Menyambut tahun baru 2020, wilayah Jabodetabek dilanda banjir. Curah hujan turun cukup lebat, dengan rentang waktu cukup panjang. Mendung gelap nyaris seharian menggelayut, tak memberi kesempatan matahari bersinar barang sesaat.
Beberapa titik terdampak dengan cepat air meninggi, bahkan sampai menenggelamkan rumah berserta isinya. Di tempat tinggal saya tak luput dari banjir, terutama di blok B yang posisi tanah lebih rendah dari sungai.

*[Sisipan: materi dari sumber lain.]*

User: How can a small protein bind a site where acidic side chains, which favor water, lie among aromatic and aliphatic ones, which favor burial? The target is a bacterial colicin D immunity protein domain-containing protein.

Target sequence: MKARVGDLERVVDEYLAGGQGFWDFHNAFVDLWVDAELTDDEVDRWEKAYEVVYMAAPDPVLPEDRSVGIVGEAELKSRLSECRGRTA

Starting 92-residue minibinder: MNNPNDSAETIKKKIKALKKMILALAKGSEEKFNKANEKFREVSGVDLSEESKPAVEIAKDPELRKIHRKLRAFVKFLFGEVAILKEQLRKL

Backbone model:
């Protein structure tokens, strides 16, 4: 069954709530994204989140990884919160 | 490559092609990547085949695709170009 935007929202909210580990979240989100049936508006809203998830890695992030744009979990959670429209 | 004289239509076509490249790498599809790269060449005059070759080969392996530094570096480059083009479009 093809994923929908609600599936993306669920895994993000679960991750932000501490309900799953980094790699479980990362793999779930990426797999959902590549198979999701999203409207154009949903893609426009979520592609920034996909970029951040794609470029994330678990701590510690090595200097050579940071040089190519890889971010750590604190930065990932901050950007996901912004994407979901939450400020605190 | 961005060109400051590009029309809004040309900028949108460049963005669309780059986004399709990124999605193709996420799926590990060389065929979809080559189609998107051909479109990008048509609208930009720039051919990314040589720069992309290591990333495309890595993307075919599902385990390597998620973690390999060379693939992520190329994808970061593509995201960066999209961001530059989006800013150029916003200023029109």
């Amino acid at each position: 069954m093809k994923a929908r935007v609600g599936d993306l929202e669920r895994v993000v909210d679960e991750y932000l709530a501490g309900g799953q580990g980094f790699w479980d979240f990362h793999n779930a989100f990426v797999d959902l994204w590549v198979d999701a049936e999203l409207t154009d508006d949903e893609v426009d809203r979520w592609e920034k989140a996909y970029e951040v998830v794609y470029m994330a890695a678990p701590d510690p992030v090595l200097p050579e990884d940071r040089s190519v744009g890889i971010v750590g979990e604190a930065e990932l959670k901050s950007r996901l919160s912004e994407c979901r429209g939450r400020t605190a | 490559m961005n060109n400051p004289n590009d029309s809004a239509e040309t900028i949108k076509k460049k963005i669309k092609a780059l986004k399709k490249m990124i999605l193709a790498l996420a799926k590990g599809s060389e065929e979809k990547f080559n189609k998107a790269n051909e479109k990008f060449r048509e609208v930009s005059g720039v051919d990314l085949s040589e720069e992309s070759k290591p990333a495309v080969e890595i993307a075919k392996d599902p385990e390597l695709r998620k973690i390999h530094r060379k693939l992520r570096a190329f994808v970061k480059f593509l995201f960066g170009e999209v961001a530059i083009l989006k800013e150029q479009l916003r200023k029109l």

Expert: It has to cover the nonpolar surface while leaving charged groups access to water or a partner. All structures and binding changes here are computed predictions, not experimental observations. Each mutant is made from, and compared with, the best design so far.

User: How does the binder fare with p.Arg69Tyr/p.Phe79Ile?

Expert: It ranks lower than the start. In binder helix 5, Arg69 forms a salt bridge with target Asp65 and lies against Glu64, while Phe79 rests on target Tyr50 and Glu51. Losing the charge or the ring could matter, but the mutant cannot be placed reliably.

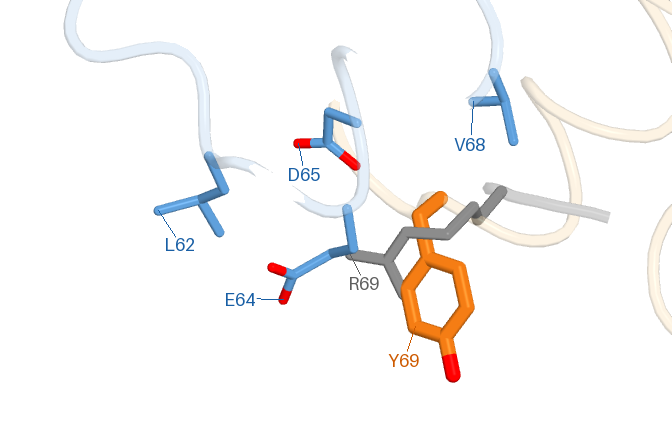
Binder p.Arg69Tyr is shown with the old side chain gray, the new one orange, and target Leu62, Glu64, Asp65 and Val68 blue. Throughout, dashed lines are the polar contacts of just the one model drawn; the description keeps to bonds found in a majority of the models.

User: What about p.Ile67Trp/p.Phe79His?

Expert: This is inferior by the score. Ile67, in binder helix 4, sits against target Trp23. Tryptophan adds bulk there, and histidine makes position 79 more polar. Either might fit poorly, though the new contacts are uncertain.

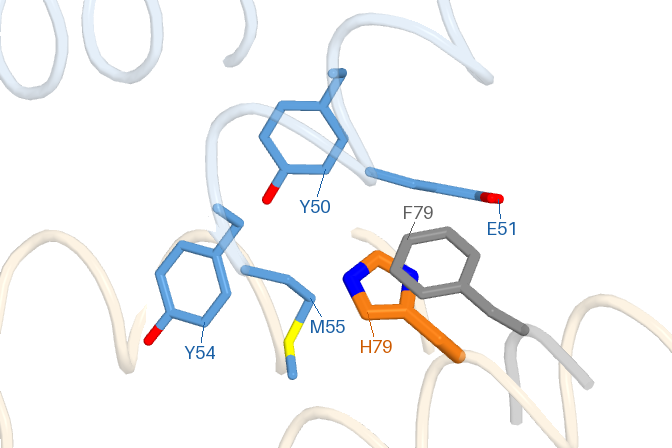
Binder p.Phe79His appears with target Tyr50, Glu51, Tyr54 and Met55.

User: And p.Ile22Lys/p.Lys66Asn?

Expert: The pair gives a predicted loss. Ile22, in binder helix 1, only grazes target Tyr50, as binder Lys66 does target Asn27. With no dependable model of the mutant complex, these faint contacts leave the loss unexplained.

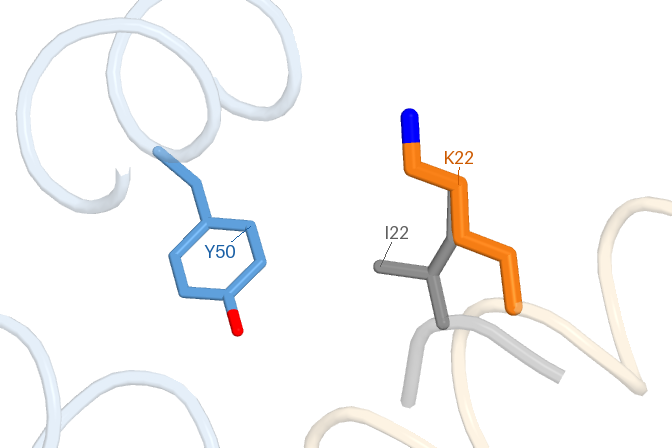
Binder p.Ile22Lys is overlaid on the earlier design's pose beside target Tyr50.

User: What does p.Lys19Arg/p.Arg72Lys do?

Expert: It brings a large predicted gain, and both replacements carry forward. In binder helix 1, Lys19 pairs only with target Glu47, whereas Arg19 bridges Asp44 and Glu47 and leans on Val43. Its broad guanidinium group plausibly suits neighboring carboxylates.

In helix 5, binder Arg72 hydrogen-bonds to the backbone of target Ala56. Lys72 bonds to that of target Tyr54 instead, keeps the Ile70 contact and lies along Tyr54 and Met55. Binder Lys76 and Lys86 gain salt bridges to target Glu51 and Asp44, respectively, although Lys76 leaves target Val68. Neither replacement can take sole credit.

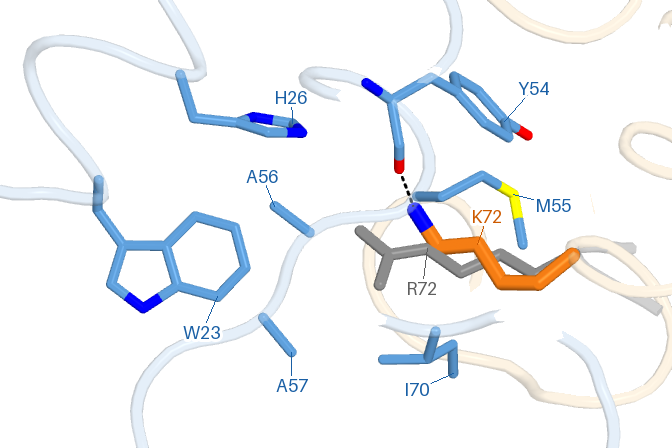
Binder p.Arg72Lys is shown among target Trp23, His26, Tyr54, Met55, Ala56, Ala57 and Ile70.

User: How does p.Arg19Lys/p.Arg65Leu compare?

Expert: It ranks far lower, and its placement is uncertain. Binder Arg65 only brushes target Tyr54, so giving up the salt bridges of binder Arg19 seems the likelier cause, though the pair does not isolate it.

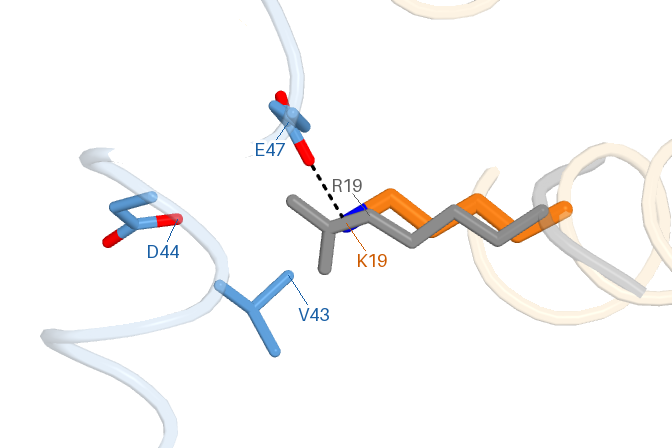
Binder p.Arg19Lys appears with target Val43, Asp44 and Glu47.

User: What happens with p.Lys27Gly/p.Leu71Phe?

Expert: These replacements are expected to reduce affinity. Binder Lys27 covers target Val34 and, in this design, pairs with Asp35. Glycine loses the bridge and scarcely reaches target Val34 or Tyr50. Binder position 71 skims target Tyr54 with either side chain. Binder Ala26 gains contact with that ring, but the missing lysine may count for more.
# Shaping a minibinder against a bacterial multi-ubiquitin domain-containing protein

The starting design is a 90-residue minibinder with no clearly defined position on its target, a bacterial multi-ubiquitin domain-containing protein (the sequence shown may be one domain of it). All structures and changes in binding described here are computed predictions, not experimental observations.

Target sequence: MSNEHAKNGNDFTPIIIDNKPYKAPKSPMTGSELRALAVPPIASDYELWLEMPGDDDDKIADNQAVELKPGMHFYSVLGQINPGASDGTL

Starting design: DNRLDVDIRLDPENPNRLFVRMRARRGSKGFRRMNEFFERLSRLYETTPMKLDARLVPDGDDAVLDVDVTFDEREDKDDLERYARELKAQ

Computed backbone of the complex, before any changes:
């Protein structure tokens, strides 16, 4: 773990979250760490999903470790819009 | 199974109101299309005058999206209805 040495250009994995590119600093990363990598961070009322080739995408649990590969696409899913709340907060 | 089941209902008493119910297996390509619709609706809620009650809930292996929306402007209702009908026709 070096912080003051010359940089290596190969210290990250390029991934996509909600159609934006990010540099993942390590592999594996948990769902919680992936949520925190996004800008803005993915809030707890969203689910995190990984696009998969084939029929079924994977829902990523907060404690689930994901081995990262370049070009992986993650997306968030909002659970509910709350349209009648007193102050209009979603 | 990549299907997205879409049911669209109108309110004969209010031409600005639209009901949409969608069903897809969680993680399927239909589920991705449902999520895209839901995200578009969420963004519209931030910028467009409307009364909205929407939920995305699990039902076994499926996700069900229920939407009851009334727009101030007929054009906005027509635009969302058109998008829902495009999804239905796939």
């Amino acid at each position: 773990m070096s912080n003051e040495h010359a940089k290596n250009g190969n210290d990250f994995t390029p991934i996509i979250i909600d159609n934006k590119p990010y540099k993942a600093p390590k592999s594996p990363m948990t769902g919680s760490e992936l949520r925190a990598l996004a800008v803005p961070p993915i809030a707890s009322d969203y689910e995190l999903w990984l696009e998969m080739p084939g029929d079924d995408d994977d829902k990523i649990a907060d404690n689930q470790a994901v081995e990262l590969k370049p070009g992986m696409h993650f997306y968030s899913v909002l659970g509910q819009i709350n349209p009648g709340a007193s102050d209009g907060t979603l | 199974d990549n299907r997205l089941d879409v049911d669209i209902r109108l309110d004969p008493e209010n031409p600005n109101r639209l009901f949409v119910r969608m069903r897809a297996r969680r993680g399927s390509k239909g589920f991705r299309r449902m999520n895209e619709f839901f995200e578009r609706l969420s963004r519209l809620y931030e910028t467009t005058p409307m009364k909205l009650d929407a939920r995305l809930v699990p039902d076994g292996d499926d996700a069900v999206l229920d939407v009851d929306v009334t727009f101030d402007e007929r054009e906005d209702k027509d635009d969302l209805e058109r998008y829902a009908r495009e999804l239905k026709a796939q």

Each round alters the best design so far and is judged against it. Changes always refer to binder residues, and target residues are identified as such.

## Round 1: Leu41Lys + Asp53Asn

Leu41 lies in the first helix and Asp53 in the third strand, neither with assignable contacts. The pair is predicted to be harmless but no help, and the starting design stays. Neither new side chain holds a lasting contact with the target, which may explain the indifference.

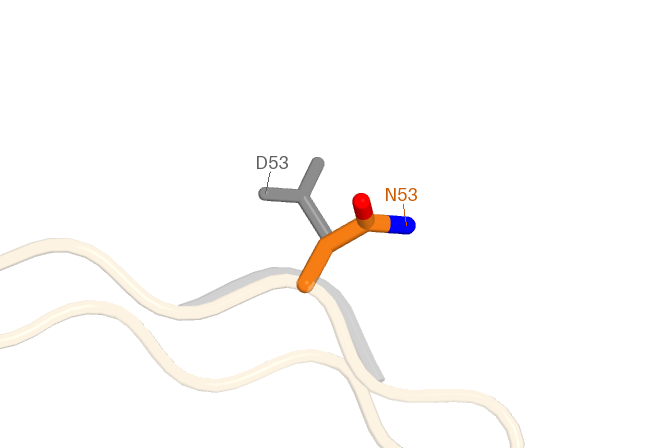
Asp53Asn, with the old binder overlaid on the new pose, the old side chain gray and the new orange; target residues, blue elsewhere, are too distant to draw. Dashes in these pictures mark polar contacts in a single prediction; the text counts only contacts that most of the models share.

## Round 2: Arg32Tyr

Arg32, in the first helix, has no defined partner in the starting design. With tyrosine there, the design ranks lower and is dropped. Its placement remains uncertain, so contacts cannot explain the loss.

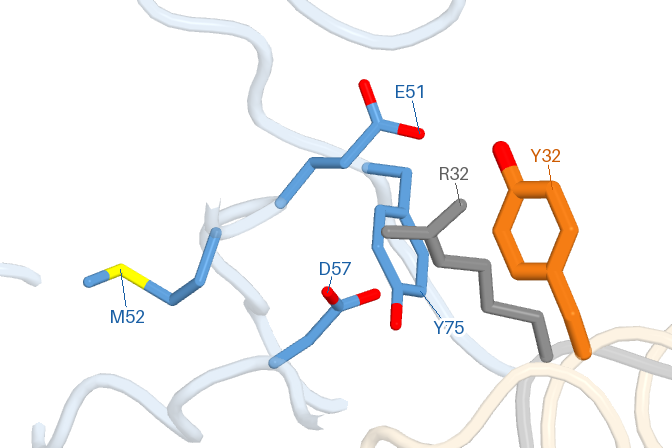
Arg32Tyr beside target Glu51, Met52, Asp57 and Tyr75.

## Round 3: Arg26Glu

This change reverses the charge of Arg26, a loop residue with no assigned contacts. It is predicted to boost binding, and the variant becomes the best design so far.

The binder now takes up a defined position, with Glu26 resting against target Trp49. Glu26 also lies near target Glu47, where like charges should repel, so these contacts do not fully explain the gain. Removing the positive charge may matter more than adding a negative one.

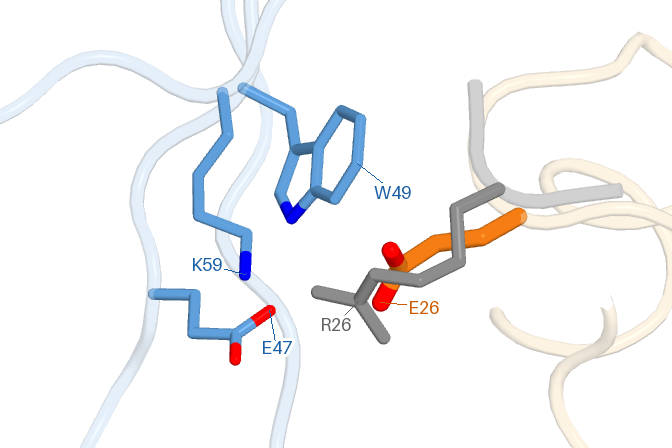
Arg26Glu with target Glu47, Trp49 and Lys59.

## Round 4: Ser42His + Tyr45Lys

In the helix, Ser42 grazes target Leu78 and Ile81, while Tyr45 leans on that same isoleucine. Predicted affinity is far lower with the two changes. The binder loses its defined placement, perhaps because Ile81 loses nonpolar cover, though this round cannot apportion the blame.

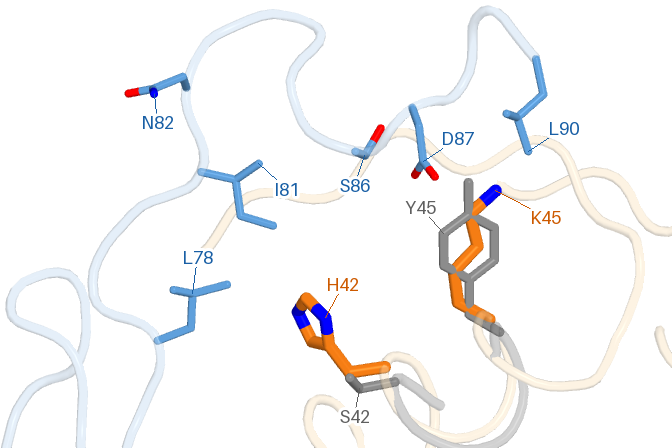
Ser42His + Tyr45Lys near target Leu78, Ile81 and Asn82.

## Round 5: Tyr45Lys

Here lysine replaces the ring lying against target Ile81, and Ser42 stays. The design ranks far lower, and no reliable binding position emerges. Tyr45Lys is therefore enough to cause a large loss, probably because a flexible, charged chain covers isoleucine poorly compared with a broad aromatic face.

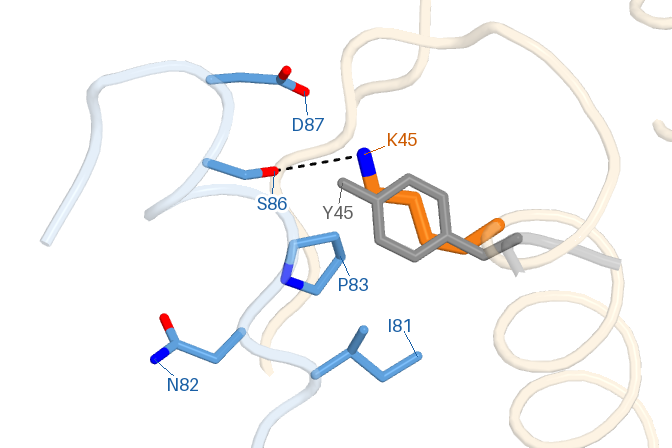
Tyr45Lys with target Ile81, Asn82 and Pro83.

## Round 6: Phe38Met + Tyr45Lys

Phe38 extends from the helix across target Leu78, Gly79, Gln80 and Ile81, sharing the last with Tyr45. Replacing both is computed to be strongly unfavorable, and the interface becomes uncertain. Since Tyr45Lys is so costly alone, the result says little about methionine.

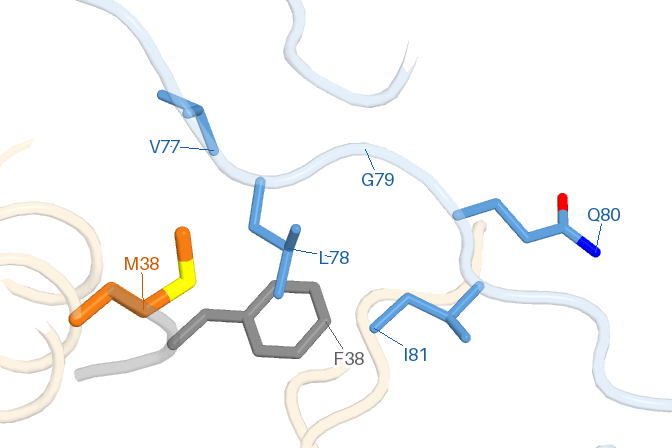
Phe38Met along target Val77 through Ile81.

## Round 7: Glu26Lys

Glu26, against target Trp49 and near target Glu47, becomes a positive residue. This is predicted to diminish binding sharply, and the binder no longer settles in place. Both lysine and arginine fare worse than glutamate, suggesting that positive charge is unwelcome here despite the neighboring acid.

Warga yang rumah terendam air, mengungsi di lokasi aman dengan dibantu warga yang tinggal di blok tidak terdampak. Beruntung perahu karet cepat datang, segera mengevakuasi orang tua, anak-anak, ibu hamil, ibu dan balita, serta warga yang membutuhkan bantuan cepat.
Di WA Group RT kami cepat tanggap, apa yang bisa dilakukan segera saja dilakukan. Mulai mengangkat perabot dan barang pecah belah, mengumpulkan makanan kecil dan minuman kemasan.
Seorang ibu sepuh menahan duka, anaknya baru saja pindah dan terhitung baru tiga hari ngontrak di Blok B. Uang sudah kadung dibayar lunas, untuk masa tinggal selama satu tahun ke depan.
"Baru saja uang dibayarkan, tunai tigapuluh juta untuk sewa kontrakan," saya mendengar jelas, ada tangis didalam kalimat si ibu.
-------
Sontak berita banjir naik di media massa mainstream, apalagi di media sosial tak kalah riuh. Banyak orang yang ikut nongol, memaparkan segala analisa dan argumen personal bak ahli di bidang cuaca dan bidang bersinggungan lingkungan.
Masing-masing (seolah) merasa paling tahu dan paling benar, sehingga debat kusir dengan mudah terjadi akibat tidak ada yang mau mengalah.
Timeline facebook dan twitter saya, dipenuhi dengan umpatan bersaut-sautan. Meme dadakan dipublish, menyalahkan pihak satu dan membenarkan pihak lain. Seperti dejavu, suasana medsos panas terjadi lagi, persis seperti suasana jelang Pemilu terakhir (awal tahun lalu).
Dua kubu berseberangan seperti macan dibangunkan, masing-masing ngotot dan membenarkan kelompoknya.